Re: Complicated re-distribution of pgjdbc the "open source way" - Mailing list pgsql-jdbc

From Pavel Raiskup
Subject Re: Complicated re-distribution of pgjdbc the "open source way"
Date
Msg-id 7863565.PlBjy2zgnd@nb.usersys.redhat.com
Whole thread Raw
In response to Re: Complicated re-distribution of pgjdbc the "open source way"  (Vladimir Sitnikov <sitnikov.vladimir@gmail.com>)
Responses Re: Complicated re-distribution of pgjdbc the "open source way"  (Dave Cramer <pg@fastcrypt.com>)
Re: Complicated re-distribution of pgjdbc the "open sourceway"  (Árpád Magosányi <mag@magwas.rulez.org>)
List pgsql-jdbc
On Monday 07 of March 2016 18:31:41 Vladimir Sitnikov wrote:
> Pavel>what is more important we could do the job _consistently_
> Pavel>with a lot _less_ packagers effort.
>
> I think "testing" is the key answer here to get consistent results.

I am talking about the downstream patching effort -- that should be done
consistently in all distributions.

> Pavel>* the build would be 1-step process
> Pavel> Any thoughts?
>
> This all reminds me the 14 competing standards (see [1])
> Do you mean "1-step" as in "1-cpu-instruction"?
> Is "./build.sh" a "1-step"?

By one step I mean something like './build.sh' in terms of package
building.  That is -- no need to build parent-poms (one-file) package
before (or build stub package first, add this to repository and then build
again the full package).

> Pavel> even patches from us to support pure open source build are not wanted
>
> I'm afraid this ^^ is misleading.
>
> Patches are welcome provided they include tests to cover the change.
> No tests -> no acceptance.

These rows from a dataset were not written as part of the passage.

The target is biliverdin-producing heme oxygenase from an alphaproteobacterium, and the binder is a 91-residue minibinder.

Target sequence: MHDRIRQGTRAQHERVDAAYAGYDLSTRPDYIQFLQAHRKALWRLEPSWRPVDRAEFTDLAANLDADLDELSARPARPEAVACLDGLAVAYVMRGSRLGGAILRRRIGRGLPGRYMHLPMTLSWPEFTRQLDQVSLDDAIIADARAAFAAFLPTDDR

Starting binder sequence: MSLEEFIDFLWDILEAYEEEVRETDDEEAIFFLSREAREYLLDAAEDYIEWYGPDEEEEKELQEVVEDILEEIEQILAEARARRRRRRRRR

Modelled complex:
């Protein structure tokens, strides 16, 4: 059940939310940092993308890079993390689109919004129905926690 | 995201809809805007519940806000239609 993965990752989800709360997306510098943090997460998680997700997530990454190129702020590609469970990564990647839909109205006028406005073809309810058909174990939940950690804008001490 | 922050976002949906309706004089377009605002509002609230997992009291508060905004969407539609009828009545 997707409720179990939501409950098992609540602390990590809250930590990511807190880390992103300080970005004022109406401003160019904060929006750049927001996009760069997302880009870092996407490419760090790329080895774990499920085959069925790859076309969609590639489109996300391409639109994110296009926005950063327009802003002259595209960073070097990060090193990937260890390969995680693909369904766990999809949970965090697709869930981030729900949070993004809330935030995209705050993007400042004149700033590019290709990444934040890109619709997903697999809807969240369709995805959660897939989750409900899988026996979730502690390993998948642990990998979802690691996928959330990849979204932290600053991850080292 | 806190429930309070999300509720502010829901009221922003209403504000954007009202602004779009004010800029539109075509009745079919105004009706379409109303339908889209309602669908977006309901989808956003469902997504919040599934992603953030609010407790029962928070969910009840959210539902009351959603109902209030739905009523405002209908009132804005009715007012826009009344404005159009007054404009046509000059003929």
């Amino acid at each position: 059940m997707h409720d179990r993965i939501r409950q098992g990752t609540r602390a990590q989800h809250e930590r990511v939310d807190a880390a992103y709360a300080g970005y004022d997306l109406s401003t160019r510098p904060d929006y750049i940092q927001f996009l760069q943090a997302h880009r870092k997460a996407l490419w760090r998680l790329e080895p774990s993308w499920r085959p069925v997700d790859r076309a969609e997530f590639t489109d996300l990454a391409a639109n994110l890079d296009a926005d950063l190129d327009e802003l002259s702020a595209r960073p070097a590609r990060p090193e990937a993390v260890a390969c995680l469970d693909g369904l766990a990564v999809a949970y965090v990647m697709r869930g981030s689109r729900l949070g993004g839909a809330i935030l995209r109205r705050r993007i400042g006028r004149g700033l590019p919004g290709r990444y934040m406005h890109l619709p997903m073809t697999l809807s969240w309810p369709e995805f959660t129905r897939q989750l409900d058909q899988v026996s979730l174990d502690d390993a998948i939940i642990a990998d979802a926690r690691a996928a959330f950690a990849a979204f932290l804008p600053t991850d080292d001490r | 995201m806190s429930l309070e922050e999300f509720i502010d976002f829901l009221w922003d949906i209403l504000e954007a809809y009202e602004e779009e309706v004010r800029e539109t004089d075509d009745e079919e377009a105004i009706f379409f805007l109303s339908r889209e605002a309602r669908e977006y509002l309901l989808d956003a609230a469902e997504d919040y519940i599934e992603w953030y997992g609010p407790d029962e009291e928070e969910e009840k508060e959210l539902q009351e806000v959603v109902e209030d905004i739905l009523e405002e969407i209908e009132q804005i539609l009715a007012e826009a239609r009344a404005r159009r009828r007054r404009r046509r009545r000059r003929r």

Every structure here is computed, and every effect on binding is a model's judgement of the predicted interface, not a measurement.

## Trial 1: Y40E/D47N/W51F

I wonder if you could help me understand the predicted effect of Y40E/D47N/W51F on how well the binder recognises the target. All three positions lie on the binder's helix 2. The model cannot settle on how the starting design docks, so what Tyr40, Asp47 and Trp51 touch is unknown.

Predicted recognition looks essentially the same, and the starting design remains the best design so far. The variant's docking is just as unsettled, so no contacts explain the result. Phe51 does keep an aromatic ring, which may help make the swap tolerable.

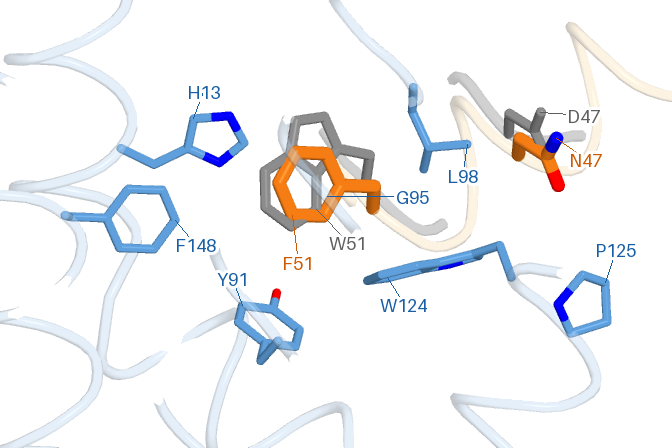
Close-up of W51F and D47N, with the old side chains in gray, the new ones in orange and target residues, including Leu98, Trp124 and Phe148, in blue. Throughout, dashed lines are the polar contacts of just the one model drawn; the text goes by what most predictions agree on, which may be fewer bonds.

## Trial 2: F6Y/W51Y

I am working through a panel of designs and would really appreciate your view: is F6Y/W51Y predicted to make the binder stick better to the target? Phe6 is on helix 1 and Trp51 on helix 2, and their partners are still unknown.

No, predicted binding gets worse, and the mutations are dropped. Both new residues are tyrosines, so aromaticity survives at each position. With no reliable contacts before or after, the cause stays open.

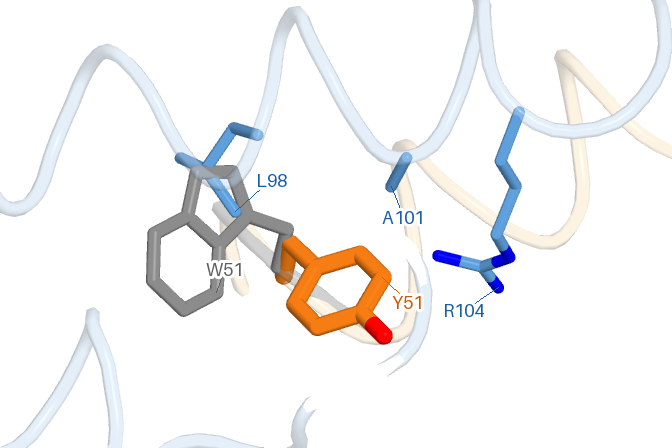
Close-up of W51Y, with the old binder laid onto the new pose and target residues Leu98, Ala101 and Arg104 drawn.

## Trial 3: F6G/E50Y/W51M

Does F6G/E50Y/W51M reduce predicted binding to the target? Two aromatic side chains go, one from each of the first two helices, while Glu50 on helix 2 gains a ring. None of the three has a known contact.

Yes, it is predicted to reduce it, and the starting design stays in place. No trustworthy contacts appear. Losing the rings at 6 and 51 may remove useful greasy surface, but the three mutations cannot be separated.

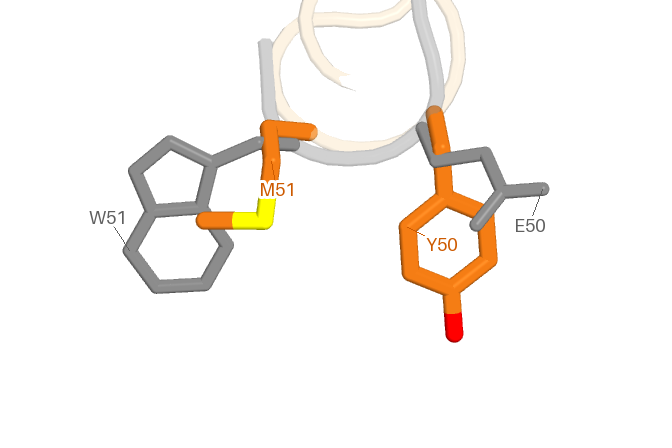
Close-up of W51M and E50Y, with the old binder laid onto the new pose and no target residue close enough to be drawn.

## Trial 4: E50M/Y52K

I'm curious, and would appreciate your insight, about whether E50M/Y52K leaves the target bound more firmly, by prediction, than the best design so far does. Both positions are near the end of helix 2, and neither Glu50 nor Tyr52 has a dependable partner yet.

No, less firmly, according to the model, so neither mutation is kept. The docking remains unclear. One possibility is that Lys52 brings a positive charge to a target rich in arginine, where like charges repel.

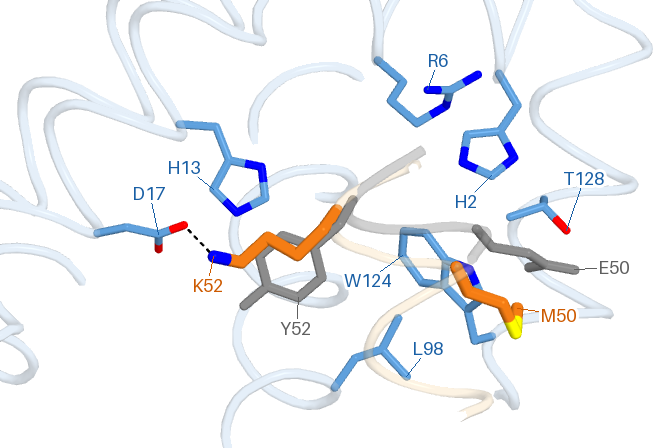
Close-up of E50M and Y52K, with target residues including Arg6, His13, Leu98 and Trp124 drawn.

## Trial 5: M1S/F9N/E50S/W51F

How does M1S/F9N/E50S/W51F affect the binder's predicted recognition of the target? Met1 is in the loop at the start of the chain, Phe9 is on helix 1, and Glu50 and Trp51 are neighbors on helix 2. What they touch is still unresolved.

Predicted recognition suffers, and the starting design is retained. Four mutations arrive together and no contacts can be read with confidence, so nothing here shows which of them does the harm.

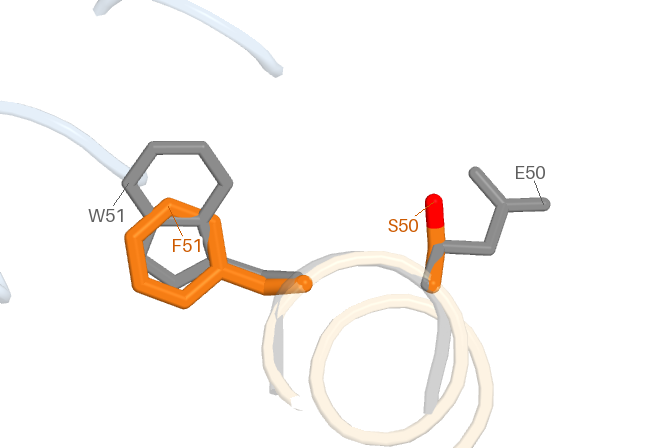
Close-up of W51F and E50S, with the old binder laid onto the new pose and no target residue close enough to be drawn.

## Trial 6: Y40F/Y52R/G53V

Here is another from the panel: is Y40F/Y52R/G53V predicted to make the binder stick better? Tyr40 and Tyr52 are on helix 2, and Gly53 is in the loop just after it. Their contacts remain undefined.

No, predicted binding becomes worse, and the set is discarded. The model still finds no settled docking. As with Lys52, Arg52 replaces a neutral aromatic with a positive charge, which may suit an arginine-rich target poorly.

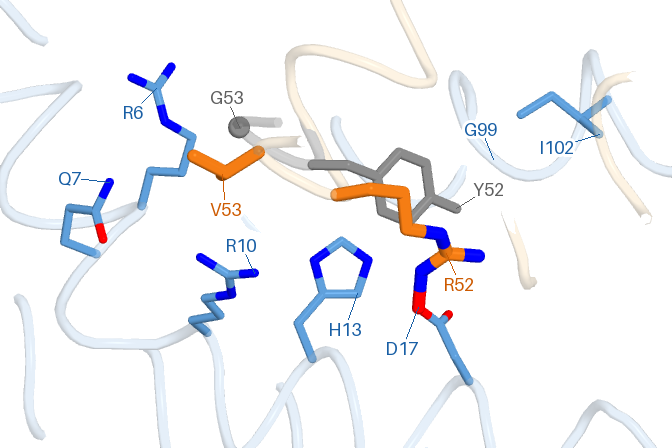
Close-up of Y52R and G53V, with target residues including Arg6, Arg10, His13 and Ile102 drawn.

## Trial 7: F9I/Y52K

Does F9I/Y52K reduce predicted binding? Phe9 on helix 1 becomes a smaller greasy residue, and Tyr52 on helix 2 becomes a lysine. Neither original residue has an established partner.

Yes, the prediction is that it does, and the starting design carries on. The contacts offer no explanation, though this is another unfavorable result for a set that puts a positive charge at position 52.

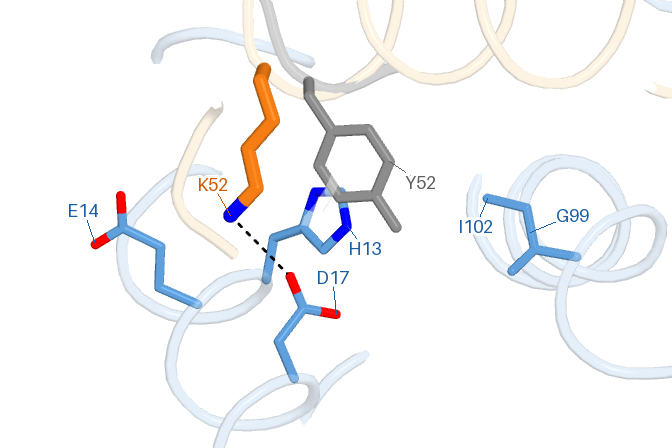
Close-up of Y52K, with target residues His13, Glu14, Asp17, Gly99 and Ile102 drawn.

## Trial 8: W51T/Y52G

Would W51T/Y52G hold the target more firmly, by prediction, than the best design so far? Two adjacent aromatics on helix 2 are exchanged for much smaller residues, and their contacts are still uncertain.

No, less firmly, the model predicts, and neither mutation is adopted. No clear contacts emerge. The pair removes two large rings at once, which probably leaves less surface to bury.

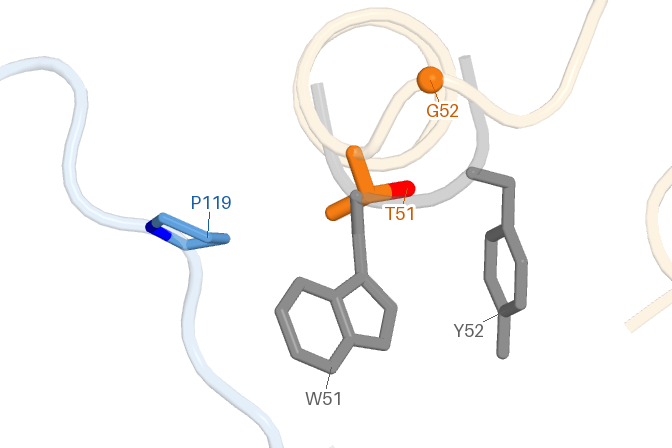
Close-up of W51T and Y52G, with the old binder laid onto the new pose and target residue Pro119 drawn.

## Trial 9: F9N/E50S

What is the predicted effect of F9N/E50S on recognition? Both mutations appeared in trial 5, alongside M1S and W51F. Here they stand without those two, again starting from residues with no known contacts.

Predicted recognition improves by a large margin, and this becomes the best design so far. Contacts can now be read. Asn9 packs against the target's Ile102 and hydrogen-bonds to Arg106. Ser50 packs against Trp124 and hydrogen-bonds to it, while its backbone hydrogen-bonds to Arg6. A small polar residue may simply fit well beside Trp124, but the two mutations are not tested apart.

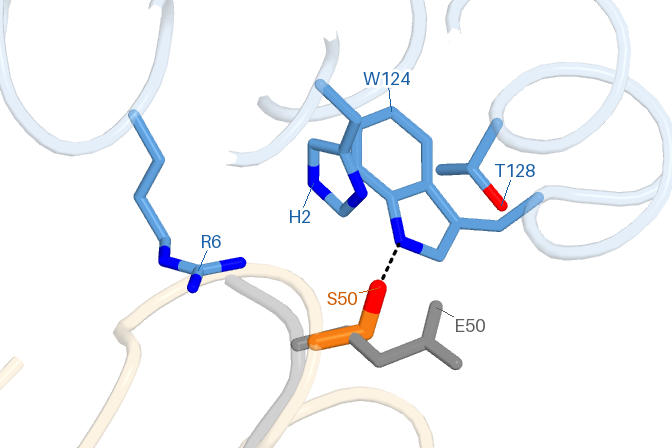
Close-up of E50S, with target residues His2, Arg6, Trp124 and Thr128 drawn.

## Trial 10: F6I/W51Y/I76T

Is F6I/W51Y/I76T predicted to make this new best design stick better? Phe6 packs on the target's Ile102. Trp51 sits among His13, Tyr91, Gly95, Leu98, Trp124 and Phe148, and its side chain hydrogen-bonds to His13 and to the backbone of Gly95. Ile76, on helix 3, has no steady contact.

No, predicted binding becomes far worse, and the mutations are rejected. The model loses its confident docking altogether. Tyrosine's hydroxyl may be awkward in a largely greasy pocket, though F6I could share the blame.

It is in line with typical development
> model, isn't it?

This is *your* easy excuse to not incorporate change ;).  100% coverage is
a sci-fi, as anybody must agree.  What am I going to test on Fedora if I
patch osgi out?  Am I going to test that it does not work?  If yes, I'm
fine to write the patch.

You refused attempts to post patches which would make some code optional,
at which point it is not useful to think about testing something.

Other than that, not everything is easily testable in your actual CI.

> Pavel>_Open_ distribution¹
> Pavel> By FOSS source I mean software which
> Pavel>  _anybody_ can read, study, copy, modify, distribute
>
> Can you tell us if org.osgi.enterprise complies with your definition
> of "open distribution"?

The license refuses you to modify the code, it is *clear vendor lock-in*
and:

  """
  anybody who cares a bit about open source principles should at least
  be aware of its consequences
  """

Also, your build system should allow us to build without this support.
That is how everything else works.  Can we submit patches for this?

> Just in case you say "no", see [2] (download jar and note that sources
> are in OSGI-OPT folder) for complete source code that is available
> under Apache 2.0 license -> you can read, copy, modify and distribute
> it with no problem.

But as far as I understand, those jars are not original sources -- those
are products of some build (which automatically adds some license file
there? or what is automatized?  Is it easily re-build-able?).

You are allowed to download original sources, but you can't modify them.
I stopped the observation here as that is simply not acceptable -- this
has been discussed in mentioned threads, direct reference is [1]
(reference by Vitalii).

> Taking that into account, why do you think "org.osgi.enterprise" is
> not "open distribution"?
>
> 1: thttps://xkcd.com/927/
> 2: http://mvnrepository.com/artifact/org.osgi/org.osgi.enterprise/5.0.0

:) no, this is different.  If you produce API that needs to be protected
by license, it is either wrong design, or you have bad intentions.